Democrats also want people to believe that Social Security benefits are somehow threatened by the fact that the unified budget surplus is just $1 billion greater than the Social Security surplus. And they attribute this only to accounting gimmickry.
As I often do when budget numbers are confusing, I looked to the historical record. I examined every presidential budget since 1997, the first year in which it contained estimates for FY2001. At that time, President Bill Clinton expected a budget DEFICIT of $193 billion this year. He continued to forecast a deficit for 2001 as late as February 1997.
Through June of last year, the Clinton administration forecasted very modest surpluses for 2001. Last year's Mid-Session Review put it at $44 billion. It was not until January of this year that Mr. Clinton predicted a large surplus. In his last budget, he put it at $256 billion, subsequently upped to $281 billion by the incoming Bush administration.
I think it is important to put these figures into historical perspective. Instead of writing about the 44 percent decline in the surplus since February, for example, the press could just as easily say that there has been a 360 percent INCREASE in the surplus over the past year. This would put a very different face on the issue of what has caused the decline in the surplus, since last year's Mid-Session estimate included no tax cut.
The question of how tax cuts affect budget estimates is also illuminated by the historical record. In early 1997, before passage of the 1997 tax cut, the White House saw a budget surplus in 2001 of $108 billion. After passage of the tax cut that year, it lowered its estimate to just $7 billion, reflecting its belief that tax cuts only lower revenues, without having any "supply-side" effects.

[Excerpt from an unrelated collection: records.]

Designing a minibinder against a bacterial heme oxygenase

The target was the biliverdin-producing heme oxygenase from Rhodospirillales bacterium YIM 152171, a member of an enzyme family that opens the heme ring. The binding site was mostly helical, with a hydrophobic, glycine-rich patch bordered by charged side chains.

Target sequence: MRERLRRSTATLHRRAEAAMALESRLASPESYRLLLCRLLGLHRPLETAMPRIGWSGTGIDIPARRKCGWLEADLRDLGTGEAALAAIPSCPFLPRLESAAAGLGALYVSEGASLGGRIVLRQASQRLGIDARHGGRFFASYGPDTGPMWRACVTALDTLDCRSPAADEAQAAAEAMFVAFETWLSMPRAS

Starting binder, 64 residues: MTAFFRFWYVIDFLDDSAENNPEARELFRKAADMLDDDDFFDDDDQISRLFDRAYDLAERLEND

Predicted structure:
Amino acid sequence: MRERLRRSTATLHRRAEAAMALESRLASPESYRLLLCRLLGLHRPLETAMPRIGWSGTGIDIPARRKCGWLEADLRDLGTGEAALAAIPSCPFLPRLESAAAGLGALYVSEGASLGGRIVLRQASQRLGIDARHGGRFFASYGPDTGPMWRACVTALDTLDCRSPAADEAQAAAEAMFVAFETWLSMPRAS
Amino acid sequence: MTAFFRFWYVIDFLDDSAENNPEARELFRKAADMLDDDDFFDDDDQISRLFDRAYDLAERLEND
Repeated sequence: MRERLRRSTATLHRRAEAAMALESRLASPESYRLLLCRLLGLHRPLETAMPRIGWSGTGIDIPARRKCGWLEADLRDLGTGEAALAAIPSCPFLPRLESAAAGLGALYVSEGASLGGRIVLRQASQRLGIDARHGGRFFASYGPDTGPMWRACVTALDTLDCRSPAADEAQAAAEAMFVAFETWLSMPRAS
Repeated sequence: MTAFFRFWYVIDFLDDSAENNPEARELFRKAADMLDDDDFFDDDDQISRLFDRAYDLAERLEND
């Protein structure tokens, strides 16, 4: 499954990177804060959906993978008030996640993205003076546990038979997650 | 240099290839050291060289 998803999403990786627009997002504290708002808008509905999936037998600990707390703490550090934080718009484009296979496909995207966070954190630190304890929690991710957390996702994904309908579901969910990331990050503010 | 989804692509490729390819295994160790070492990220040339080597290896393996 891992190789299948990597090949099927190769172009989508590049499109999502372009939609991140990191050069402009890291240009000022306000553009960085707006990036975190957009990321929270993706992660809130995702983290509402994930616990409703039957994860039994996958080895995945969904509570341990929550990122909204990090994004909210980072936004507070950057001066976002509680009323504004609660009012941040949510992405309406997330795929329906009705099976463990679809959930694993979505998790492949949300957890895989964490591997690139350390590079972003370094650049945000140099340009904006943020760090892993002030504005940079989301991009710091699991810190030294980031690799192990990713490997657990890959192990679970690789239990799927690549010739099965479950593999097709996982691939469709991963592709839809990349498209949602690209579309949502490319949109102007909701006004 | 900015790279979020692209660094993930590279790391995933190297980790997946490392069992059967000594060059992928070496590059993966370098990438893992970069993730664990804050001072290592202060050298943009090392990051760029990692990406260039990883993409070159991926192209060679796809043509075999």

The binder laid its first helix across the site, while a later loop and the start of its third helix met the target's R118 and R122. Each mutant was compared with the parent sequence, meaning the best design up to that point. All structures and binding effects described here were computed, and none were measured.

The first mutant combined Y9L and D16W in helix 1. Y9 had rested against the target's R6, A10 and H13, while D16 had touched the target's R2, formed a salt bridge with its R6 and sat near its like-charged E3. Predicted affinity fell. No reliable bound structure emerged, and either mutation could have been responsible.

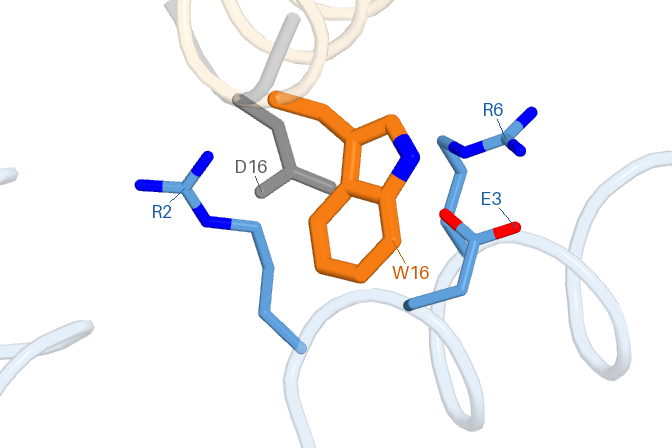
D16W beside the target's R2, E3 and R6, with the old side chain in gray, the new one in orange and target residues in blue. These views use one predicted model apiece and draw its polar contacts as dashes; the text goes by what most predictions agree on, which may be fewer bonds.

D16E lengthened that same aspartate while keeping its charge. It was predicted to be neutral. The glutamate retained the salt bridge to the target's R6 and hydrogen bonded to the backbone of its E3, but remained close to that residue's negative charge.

Just a few months later, however, the Clinton administration raised its surplus estimate for 2001 to $28 billion, then to $83 billion, and then again to $134 billion. In short, between February 1997 and February 1999, the Clinton administration RAISED its surplus estimate for 2001 despite passage of a large tax cut. As Democrats always do, this remarkable fiscal turnaround was attributed to factors completely unrelated to the tax cut. Growth just became faster all by itself, and revenues would have been even larger had the tax cut not been enacted, they maintain.
I suspect that a similar turnaround is going to occur in coming years. Future budget surpluses are far more likely to be larger than those of current forecasts. The Office of Management and Budget is, in fact, using very conservative assumptions about future revenue growth. And when the economy rebounds, revenues are going to flood the Treasury. After all, if we can run a $158 billion surplus in the middle of a sharp economic slowdown, imagine what we could do if the economy were growing even modestly?

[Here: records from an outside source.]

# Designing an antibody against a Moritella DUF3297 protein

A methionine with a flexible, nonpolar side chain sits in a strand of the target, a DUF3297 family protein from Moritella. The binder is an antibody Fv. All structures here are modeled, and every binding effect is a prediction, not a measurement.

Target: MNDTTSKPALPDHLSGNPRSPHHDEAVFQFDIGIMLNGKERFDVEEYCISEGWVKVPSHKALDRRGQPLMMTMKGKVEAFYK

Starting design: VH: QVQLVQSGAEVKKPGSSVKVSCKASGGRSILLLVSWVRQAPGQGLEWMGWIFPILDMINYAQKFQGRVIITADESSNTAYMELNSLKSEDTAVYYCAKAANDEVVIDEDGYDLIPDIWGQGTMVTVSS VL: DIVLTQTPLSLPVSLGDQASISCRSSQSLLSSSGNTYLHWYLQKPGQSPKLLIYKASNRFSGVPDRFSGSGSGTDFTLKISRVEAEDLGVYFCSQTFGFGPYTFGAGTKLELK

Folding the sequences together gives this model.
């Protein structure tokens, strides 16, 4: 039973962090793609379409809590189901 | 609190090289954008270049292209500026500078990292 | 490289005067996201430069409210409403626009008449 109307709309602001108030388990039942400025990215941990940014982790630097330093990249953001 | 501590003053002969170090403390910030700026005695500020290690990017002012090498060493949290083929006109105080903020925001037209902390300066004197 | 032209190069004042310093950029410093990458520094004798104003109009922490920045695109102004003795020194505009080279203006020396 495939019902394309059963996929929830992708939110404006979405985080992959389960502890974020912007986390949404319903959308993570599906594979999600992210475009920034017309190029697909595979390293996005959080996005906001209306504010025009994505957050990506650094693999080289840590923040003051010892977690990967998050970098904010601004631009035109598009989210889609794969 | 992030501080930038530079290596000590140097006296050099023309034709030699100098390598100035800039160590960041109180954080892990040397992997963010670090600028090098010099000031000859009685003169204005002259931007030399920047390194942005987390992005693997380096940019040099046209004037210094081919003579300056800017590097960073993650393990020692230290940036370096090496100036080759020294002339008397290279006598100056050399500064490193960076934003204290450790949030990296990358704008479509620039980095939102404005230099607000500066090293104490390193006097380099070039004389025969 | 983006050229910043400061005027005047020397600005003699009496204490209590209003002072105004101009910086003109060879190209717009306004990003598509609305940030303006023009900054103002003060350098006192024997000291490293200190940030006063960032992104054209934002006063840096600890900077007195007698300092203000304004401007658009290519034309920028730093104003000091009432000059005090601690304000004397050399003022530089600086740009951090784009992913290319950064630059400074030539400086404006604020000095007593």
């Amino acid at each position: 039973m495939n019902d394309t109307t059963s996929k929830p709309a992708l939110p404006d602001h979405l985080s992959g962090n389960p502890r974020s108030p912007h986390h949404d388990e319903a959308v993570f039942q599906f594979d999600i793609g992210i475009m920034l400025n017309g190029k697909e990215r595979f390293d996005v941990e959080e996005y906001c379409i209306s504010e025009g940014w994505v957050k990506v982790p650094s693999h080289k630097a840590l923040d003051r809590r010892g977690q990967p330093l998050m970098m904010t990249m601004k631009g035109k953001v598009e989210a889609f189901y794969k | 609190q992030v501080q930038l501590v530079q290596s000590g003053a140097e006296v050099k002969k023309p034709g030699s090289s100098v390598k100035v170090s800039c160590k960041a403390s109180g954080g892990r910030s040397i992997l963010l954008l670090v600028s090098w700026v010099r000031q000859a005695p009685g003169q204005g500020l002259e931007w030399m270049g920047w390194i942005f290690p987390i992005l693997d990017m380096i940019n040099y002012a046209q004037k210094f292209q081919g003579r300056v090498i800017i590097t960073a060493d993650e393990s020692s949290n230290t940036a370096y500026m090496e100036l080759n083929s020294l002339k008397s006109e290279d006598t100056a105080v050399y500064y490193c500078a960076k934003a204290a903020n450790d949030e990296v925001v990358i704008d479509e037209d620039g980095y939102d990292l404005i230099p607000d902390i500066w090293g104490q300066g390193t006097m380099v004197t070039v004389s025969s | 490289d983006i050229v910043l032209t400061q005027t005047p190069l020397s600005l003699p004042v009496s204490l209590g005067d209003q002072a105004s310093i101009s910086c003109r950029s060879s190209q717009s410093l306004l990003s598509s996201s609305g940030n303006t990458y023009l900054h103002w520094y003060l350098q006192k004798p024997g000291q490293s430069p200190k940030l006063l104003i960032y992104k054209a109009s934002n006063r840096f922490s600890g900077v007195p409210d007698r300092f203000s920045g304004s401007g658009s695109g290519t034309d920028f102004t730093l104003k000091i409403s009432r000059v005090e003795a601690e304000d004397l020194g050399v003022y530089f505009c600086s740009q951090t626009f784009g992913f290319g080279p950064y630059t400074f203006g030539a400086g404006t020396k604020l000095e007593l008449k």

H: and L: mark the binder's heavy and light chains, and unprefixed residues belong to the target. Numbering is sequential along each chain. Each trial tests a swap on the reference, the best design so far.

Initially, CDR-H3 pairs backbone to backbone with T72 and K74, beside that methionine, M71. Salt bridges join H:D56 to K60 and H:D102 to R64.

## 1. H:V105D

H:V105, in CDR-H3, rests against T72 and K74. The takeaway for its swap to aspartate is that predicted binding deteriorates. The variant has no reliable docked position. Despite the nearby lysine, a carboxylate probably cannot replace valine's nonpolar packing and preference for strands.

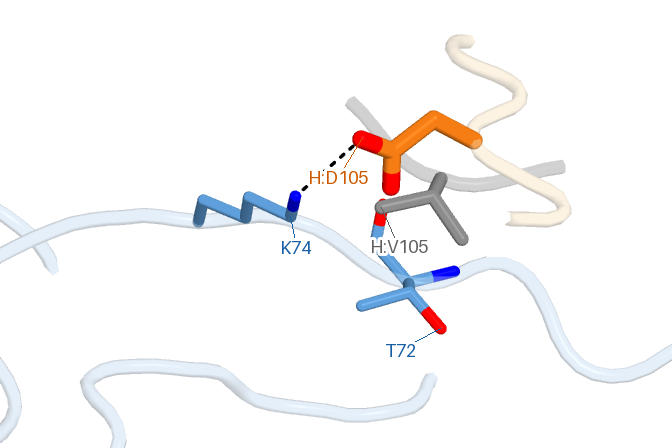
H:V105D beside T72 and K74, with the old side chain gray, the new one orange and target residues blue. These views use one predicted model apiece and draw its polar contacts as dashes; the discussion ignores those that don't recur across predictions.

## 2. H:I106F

In any case, the argument that the tax cut is responsible for the decline in the surplus is utterly disingenuous. It is perfectly obvious to all honest budget analysts that the vast bulk of the lower revenues is due to a slower-than-expected growth. Moreover, Democrats seldom bother to mention that their alternative tax cut would have reduced revenues more this year. Indeed, their principal argument against the Bush tax cut was that it was not large enough in the short-run.

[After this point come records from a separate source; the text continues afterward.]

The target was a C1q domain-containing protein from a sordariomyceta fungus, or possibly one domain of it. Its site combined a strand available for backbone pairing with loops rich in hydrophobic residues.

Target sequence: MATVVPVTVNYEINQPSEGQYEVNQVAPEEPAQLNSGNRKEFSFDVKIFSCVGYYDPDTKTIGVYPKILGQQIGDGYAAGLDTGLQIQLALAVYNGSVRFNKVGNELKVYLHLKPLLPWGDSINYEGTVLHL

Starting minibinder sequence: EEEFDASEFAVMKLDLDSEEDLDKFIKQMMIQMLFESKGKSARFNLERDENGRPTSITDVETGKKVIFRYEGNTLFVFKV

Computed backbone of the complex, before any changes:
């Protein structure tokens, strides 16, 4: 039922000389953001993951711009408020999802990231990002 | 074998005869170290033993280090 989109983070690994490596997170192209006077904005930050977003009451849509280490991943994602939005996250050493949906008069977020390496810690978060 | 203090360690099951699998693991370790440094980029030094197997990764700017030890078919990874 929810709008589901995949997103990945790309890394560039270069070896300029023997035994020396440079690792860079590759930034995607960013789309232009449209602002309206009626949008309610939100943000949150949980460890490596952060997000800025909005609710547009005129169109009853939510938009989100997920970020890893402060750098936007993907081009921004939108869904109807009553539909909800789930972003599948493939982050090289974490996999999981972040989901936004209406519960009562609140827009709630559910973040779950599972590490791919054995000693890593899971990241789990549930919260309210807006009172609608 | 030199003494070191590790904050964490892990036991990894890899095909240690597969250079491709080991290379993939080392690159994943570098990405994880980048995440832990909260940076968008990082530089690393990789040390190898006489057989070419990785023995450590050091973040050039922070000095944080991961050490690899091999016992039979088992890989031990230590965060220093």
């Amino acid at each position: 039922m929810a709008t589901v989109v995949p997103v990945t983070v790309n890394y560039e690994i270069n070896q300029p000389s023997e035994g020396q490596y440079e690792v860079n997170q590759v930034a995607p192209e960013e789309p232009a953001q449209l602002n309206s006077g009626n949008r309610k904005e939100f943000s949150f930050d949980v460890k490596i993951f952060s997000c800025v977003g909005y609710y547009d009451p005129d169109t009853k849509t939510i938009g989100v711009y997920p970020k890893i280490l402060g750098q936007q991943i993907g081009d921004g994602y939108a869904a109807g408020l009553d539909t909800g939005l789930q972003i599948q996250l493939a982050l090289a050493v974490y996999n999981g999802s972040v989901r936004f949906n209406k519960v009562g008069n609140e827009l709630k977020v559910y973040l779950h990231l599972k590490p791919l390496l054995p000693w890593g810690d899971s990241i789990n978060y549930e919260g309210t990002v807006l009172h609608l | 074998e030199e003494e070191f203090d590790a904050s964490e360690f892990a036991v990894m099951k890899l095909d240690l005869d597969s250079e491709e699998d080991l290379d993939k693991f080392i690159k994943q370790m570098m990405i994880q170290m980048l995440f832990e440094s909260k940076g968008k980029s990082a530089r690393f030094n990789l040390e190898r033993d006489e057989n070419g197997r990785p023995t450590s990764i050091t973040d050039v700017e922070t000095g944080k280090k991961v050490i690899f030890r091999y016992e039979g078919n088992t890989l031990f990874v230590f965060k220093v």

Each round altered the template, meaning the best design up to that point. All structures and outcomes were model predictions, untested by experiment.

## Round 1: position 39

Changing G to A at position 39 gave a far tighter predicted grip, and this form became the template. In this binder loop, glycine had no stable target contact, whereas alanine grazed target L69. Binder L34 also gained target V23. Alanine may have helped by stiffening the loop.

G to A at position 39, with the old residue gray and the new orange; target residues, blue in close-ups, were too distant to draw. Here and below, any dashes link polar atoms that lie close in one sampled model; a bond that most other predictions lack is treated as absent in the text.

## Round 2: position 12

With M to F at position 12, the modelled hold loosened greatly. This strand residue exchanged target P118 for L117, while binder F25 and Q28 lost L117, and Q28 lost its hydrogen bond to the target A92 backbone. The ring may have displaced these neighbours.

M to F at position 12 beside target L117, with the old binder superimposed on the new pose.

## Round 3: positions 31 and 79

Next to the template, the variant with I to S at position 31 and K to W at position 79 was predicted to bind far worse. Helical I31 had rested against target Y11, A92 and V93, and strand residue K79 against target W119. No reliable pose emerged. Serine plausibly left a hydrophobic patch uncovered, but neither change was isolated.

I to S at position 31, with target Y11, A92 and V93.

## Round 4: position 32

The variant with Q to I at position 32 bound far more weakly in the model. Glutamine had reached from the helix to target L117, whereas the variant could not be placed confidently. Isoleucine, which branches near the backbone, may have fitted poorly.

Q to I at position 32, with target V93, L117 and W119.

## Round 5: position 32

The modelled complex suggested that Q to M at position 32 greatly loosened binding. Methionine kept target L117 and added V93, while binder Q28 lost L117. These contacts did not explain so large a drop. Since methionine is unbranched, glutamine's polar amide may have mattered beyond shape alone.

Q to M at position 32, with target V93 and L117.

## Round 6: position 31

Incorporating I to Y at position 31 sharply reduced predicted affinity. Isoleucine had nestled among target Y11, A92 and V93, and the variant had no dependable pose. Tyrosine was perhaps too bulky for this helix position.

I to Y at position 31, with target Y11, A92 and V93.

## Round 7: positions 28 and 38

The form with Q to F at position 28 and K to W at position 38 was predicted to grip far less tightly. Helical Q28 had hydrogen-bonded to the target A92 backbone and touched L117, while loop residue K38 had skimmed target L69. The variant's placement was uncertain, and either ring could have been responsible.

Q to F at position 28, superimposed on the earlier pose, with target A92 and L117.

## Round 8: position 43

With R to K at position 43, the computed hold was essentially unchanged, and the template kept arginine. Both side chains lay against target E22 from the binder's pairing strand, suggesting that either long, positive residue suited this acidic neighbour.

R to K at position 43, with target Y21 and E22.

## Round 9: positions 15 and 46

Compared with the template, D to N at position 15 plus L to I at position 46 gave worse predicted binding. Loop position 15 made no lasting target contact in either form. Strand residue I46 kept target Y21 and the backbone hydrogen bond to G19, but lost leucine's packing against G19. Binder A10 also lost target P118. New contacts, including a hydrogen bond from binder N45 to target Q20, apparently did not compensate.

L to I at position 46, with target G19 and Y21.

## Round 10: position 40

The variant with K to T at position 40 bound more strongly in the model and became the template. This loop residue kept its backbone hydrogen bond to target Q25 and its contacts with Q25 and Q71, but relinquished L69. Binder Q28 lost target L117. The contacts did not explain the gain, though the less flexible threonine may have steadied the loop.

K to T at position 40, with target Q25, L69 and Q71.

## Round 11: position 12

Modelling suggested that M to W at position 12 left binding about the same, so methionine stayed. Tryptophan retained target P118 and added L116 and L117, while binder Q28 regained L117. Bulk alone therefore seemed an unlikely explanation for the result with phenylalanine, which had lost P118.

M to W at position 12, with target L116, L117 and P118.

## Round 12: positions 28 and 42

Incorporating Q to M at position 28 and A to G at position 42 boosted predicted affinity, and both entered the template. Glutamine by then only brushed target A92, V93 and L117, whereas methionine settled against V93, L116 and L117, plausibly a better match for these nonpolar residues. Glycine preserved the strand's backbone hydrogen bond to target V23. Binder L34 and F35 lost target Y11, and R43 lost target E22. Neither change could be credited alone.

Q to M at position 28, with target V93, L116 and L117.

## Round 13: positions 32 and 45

In truth, the main problem with the Bush tax cut is that its least stimulative element, the rebate, took effect immediately, while the marginal tax rate reductions, which are strongly stimulative, come only in the distant future. Sadly, the administration continues to trumpet the rebate as the key to economic recovery, despite growing evidence to the contrary. Numerous polls show that little of the rebate will be spent in the short-run, meaning that its stimulative impact is almost nil. This has been the experience of all such rebates, both at the state and national level.
Democrats are likely to have more success frightening seniors about Social Security. But here, the real blame lies with Republicans, who were first to make a fetish out of the Social Security surplus, in a vain effort to paint Democrats as anti-Social Security. It was a stupid idea, which I said at the time. If they end up suffering politically for "invading" the surplus, even though it is a matter of no economic or budgetary importance, they have no one to blame but themselves.